=== WHAT IS REQUIRED ===
Using the data that follows, return exactly the lines from the one that contains "H:I57L beside I35 and N78." through the one that contains "H:G56S + L:S36T", ends included.

=== DATA FOR REVIEW ===
—————

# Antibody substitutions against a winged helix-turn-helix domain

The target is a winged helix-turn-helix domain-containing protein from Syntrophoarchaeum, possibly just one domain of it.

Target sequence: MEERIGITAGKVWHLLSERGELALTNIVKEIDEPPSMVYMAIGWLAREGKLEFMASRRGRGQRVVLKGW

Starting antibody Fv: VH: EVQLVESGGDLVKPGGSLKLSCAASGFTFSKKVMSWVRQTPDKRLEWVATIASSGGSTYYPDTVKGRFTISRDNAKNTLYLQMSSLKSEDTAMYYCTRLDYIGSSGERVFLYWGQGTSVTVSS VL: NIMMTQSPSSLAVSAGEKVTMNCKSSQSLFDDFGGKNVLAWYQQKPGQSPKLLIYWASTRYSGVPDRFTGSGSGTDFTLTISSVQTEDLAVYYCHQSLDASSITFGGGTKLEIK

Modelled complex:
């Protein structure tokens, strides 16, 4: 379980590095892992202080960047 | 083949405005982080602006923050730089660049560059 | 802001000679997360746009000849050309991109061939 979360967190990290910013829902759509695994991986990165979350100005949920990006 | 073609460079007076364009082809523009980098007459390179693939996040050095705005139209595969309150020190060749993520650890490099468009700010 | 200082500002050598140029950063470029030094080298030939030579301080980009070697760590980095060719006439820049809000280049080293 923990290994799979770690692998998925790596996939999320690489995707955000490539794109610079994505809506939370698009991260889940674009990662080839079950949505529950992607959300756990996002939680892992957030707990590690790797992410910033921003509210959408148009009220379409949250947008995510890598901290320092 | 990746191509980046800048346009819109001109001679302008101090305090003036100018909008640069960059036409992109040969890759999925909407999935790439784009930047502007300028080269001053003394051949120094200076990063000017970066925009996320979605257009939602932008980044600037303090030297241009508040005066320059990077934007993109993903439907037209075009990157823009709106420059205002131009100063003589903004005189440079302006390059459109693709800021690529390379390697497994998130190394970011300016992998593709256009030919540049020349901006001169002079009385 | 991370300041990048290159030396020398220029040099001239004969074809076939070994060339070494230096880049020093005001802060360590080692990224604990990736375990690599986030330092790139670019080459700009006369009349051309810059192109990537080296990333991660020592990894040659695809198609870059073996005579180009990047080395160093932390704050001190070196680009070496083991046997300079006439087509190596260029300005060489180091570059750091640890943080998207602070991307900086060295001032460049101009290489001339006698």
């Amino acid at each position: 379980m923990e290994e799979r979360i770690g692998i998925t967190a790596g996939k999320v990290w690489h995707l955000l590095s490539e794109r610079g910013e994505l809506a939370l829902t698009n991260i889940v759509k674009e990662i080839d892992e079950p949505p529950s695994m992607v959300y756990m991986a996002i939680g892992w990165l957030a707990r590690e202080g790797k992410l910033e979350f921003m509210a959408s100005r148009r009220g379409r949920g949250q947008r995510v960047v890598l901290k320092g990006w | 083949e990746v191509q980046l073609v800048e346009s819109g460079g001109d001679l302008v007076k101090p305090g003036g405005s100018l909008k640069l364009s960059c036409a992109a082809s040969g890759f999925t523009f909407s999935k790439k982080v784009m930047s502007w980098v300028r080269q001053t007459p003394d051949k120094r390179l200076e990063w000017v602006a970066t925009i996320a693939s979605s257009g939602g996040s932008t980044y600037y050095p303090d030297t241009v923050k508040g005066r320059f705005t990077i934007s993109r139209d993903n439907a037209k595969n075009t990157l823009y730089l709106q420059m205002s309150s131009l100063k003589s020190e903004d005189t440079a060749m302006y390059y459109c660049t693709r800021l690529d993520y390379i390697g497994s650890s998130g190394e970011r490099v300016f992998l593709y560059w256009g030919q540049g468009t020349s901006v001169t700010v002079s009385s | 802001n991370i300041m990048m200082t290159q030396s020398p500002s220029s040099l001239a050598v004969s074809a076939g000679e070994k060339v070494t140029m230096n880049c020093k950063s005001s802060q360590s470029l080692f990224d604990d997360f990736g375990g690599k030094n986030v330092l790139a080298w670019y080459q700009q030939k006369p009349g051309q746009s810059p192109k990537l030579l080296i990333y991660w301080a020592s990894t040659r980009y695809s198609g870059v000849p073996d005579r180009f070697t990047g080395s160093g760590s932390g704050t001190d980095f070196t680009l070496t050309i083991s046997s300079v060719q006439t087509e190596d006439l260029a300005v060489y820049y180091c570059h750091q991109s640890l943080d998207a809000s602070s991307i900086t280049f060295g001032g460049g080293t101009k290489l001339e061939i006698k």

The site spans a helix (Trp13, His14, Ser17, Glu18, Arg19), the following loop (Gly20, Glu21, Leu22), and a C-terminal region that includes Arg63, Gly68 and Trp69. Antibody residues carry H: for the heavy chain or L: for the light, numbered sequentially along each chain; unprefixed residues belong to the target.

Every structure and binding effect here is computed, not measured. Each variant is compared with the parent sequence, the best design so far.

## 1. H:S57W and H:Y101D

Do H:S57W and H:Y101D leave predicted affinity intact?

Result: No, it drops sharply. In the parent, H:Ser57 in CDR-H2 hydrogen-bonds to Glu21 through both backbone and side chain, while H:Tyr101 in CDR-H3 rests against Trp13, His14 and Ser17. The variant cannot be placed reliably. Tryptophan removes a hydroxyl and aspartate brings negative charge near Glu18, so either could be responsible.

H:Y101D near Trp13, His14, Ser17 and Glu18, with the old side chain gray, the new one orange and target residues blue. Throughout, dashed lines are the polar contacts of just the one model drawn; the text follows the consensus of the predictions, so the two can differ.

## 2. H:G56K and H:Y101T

—————

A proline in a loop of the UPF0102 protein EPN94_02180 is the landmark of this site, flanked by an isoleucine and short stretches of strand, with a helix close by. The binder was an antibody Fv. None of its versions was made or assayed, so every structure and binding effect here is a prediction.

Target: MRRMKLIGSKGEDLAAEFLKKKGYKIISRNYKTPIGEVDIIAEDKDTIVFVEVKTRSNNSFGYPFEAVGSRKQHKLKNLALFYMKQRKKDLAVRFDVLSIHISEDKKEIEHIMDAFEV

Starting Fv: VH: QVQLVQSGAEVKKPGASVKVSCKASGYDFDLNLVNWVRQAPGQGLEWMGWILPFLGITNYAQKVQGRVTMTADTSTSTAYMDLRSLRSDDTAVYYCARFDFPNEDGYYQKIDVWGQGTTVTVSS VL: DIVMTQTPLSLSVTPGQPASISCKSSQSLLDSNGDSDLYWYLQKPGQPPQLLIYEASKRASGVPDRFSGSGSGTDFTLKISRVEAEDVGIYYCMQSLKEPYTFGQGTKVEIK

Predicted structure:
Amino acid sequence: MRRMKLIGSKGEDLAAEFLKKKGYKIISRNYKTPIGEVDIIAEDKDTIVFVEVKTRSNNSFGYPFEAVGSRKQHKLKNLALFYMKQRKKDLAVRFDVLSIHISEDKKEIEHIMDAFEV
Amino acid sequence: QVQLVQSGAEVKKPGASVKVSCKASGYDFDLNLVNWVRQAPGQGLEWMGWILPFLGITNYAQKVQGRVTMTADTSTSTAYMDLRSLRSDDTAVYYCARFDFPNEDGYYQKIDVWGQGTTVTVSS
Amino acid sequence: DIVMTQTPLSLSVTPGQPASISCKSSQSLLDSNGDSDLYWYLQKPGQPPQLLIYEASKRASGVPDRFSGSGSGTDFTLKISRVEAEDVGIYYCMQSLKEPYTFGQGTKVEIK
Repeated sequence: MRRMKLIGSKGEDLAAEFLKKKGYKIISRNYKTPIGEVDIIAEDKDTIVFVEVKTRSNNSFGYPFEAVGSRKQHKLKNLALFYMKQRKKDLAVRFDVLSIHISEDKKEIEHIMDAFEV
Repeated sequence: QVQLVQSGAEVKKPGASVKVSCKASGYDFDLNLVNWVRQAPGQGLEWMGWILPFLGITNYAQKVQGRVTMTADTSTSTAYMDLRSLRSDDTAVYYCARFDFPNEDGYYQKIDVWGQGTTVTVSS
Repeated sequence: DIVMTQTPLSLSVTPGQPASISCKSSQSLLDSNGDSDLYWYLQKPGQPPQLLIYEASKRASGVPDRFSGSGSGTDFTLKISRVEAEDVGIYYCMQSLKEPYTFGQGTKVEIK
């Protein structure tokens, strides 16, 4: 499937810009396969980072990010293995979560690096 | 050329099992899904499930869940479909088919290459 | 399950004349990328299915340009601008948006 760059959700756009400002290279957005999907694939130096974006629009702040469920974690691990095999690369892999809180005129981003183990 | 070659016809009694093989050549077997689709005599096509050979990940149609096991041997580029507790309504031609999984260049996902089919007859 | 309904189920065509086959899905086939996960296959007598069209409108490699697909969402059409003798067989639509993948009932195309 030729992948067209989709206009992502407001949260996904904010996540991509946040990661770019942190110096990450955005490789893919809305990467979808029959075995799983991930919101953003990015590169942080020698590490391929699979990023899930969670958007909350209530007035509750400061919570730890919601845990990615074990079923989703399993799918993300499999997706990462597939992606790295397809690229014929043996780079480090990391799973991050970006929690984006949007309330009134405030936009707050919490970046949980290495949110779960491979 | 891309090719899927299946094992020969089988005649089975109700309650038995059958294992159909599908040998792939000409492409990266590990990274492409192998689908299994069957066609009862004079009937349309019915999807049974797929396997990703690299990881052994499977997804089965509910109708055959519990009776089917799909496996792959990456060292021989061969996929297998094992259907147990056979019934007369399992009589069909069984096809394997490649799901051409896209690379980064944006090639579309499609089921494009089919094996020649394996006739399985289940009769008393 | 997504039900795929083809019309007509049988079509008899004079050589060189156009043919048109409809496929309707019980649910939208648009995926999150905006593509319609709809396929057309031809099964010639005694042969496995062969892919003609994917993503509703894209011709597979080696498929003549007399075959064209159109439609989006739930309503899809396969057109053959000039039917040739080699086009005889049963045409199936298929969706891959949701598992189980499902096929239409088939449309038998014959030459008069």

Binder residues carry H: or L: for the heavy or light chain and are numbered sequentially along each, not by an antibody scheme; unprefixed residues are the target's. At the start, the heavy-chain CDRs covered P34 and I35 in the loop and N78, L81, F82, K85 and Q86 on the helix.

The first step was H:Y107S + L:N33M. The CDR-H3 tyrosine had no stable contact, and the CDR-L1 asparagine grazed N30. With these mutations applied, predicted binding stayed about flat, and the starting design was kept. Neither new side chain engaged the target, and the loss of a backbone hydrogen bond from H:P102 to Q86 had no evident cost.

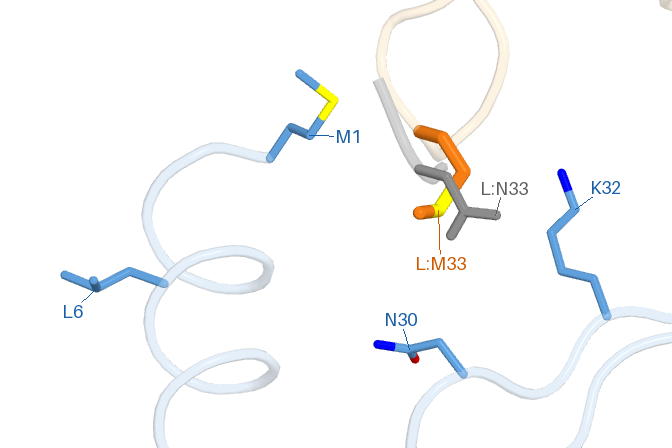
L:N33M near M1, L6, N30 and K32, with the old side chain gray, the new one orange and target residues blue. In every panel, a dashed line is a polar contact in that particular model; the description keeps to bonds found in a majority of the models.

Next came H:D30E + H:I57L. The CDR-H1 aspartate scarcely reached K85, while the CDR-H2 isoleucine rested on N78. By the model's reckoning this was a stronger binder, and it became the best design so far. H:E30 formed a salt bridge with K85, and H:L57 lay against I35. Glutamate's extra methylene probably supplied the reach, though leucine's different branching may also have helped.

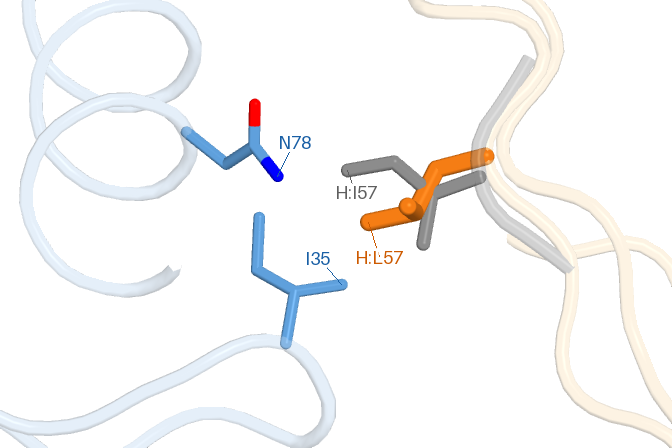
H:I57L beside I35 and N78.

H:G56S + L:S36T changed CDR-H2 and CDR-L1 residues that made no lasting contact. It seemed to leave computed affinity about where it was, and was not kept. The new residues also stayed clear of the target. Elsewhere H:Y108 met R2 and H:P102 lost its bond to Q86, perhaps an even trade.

—————

=== YOUR RESPONSE ===
H:I57L beside I35 and N78.

H:G56S + L:S36T changed CDR-H2 and CDR-L1 residues that made no lasting contact. It seemed to leave computed affinity about where it was, and was not kept. The new residues also stayed clear of the target. Elsewhere H:Y108 met R2 and H:P102 lost its bond to Q86, perhaps an even trade.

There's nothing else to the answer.